If pictures appear among the lines below, leave them out while you return exactly the lines from the one with "F33I and I52V" through the one with "Q98L and W95E".

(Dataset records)

■ ■ ■

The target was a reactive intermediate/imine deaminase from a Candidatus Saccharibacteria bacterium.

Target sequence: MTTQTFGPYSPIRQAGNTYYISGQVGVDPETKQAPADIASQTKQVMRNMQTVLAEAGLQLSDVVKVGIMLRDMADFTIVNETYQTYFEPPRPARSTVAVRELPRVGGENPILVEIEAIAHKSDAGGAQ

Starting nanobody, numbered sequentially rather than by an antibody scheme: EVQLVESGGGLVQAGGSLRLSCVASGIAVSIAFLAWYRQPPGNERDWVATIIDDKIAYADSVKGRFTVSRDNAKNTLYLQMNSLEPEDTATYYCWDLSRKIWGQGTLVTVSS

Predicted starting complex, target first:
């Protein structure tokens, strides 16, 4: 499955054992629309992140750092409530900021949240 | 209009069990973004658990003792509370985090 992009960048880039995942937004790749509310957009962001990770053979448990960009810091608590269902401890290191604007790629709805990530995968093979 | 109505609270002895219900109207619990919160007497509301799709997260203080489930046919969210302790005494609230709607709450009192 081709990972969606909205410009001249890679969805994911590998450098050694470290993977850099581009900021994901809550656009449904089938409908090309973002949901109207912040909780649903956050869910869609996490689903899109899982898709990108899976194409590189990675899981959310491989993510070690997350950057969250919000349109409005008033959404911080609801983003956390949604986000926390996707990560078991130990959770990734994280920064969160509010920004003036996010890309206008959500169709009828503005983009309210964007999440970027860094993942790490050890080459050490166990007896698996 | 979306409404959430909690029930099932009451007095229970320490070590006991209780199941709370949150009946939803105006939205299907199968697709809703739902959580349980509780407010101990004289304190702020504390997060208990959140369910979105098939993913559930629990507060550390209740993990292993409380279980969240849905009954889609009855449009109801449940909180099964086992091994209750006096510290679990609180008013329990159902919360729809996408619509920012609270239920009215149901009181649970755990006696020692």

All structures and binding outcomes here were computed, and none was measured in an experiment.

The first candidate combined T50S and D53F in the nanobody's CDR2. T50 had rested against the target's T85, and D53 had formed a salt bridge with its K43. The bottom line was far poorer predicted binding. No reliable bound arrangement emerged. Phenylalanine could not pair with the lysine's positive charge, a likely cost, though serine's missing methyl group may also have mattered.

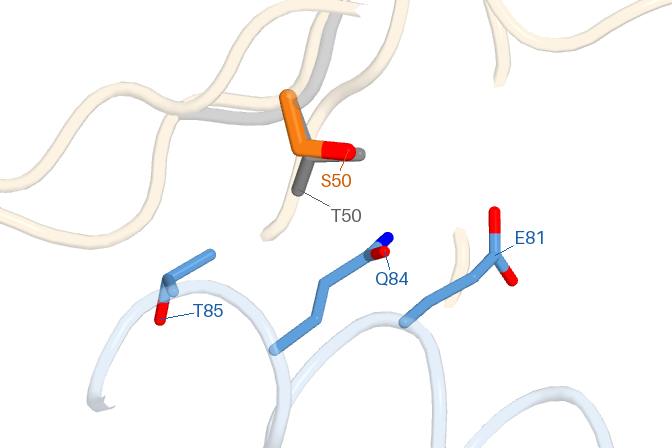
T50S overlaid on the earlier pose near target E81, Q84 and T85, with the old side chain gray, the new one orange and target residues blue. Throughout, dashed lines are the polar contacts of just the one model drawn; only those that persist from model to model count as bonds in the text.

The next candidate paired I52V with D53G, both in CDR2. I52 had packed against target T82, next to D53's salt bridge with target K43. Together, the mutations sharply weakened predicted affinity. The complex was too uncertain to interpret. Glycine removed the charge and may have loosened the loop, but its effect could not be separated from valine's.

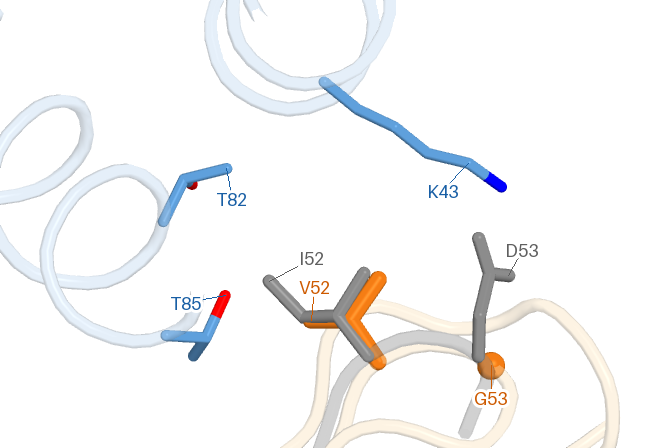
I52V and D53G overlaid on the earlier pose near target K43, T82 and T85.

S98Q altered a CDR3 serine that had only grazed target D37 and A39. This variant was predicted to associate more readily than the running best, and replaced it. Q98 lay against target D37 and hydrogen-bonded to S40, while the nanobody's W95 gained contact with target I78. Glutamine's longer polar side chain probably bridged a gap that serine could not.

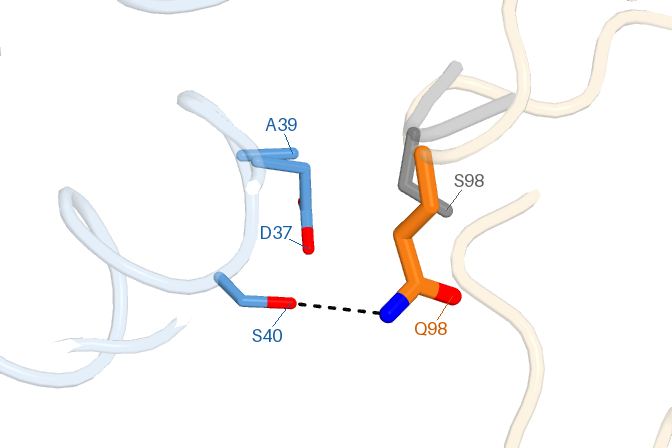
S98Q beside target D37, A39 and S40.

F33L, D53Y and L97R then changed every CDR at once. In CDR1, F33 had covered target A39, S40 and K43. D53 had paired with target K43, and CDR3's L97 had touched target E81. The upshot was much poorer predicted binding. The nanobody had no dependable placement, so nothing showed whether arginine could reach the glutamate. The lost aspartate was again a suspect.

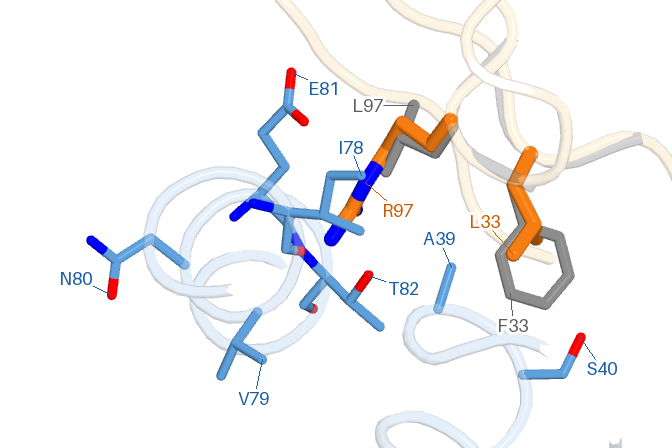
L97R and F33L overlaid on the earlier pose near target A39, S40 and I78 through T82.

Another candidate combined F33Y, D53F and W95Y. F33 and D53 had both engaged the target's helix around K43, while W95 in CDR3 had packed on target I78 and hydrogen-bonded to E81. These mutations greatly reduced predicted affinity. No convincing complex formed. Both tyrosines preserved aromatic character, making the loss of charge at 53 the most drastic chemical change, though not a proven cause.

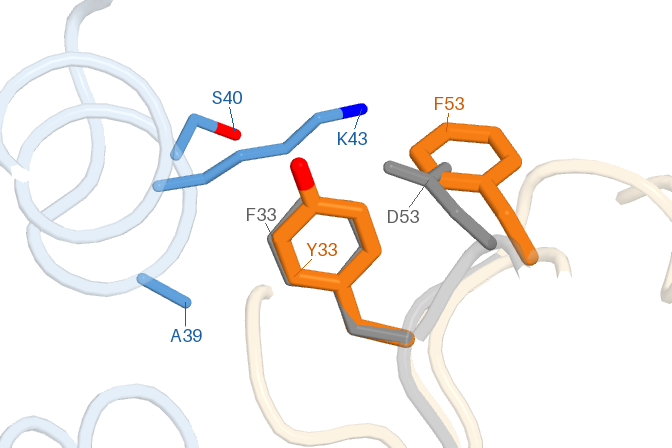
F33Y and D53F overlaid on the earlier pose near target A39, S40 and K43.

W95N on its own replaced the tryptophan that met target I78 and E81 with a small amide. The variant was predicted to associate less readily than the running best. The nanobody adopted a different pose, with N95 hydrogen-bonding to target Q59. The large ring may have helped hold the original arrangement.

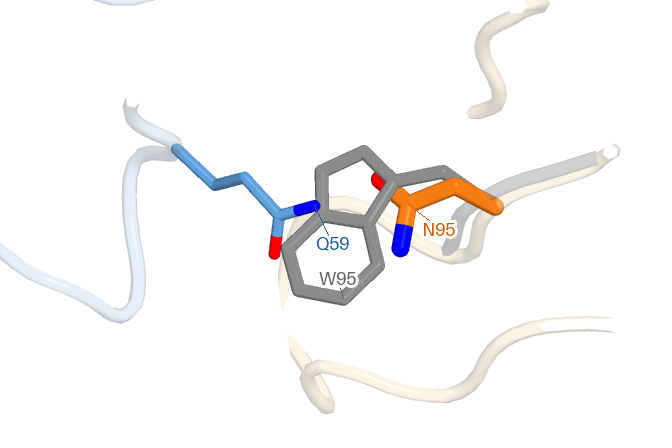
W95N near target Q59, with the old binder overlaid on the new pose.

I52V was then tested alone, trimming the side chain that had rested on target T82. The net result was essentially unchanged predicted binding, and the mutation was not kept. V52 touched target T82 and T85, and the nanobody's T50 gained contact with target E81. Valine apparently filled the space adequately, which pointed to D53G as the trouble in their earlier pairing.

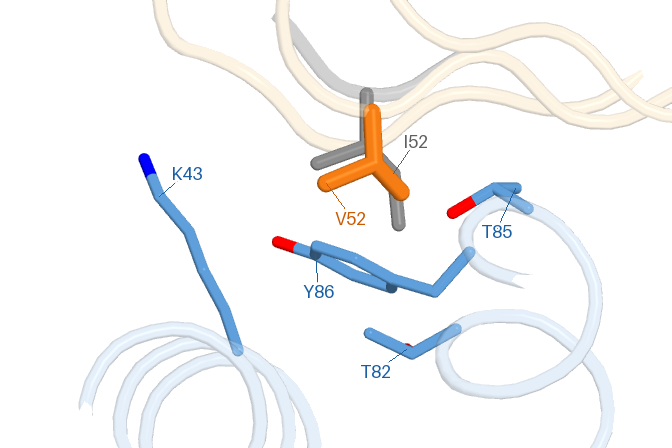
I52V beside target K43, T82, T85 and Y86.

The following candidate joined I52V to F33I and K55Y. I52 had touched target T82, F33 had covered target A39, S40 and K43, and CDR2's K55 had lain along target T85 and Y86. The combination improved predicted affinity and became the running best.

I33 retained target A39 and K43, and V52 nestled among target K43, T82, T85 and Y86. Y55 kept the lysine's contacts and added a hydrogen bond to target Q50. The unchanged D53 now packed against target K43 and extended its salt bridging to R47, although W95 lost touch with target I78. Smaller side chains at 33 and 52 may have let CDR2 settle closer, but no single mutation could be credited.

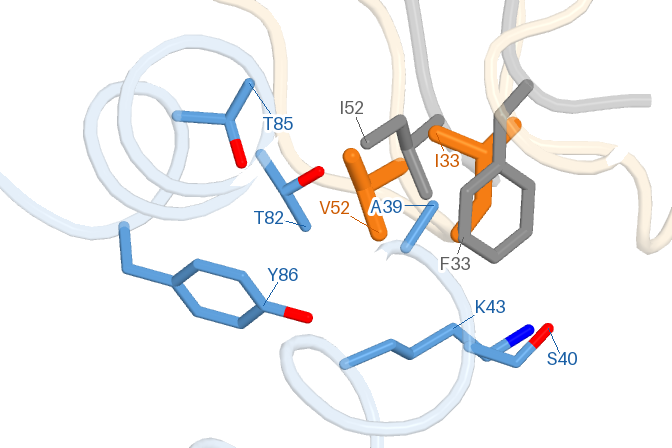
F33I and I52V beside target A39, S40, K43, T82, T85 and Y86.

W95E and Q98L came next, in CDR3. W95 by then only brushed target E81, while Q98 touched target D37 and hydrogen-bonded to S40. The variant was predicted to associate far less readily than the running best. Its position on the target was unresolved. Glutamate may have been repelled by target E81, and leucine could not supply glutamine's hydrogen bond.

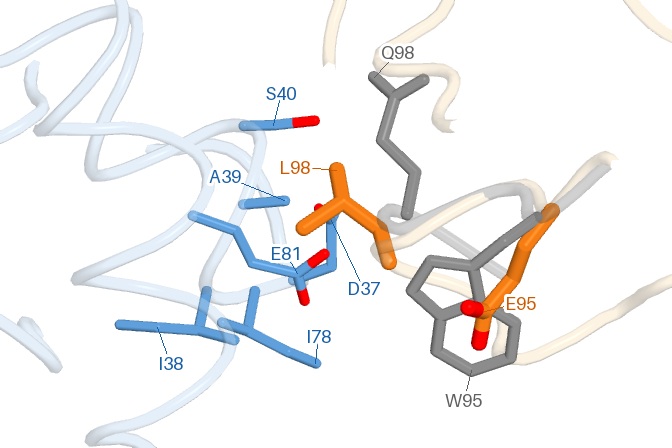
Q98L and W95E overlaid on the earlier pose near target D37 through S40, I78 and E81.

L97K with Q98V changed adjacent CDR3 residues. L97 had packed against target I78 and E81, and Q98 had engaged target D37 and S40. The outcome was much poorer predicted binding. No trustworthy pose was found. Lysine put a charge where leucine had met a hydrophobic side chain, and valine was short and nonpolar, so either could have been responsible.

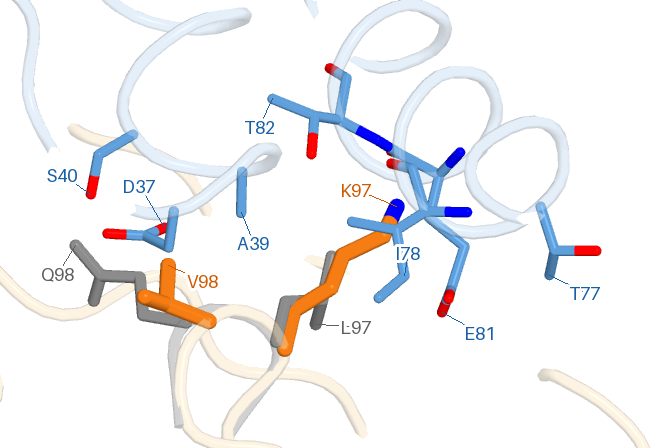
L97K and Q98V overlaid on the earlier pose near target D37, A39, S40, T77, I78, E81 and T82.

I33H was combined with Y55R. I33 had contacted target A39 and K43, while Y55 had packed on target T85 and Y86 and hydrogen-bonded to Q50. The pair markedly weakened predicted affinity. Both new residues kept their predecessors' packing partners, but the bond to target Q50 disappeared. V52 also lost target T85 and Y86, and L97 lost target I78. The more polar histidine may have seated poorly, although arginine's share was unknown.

■ ■ ■

§ **Task output**
F33I and I52V beside target A39, S40, K43, T82, T85 and Y86.

W95E and Q98L came next, in CDR3. W95 by then only brushed target E81, while Q98 touched target D37 and hydrogen-bonded to S40. The variant was predicted to associate far less readily than the running best. Its position on the target was unresolved. Glutamate may have been repelled by target E81, and leucine could not supply glutamine's hydrogen bond.

Q98L and W95E overlaid on the earlier pose near target D37 through S40, I78 and E81.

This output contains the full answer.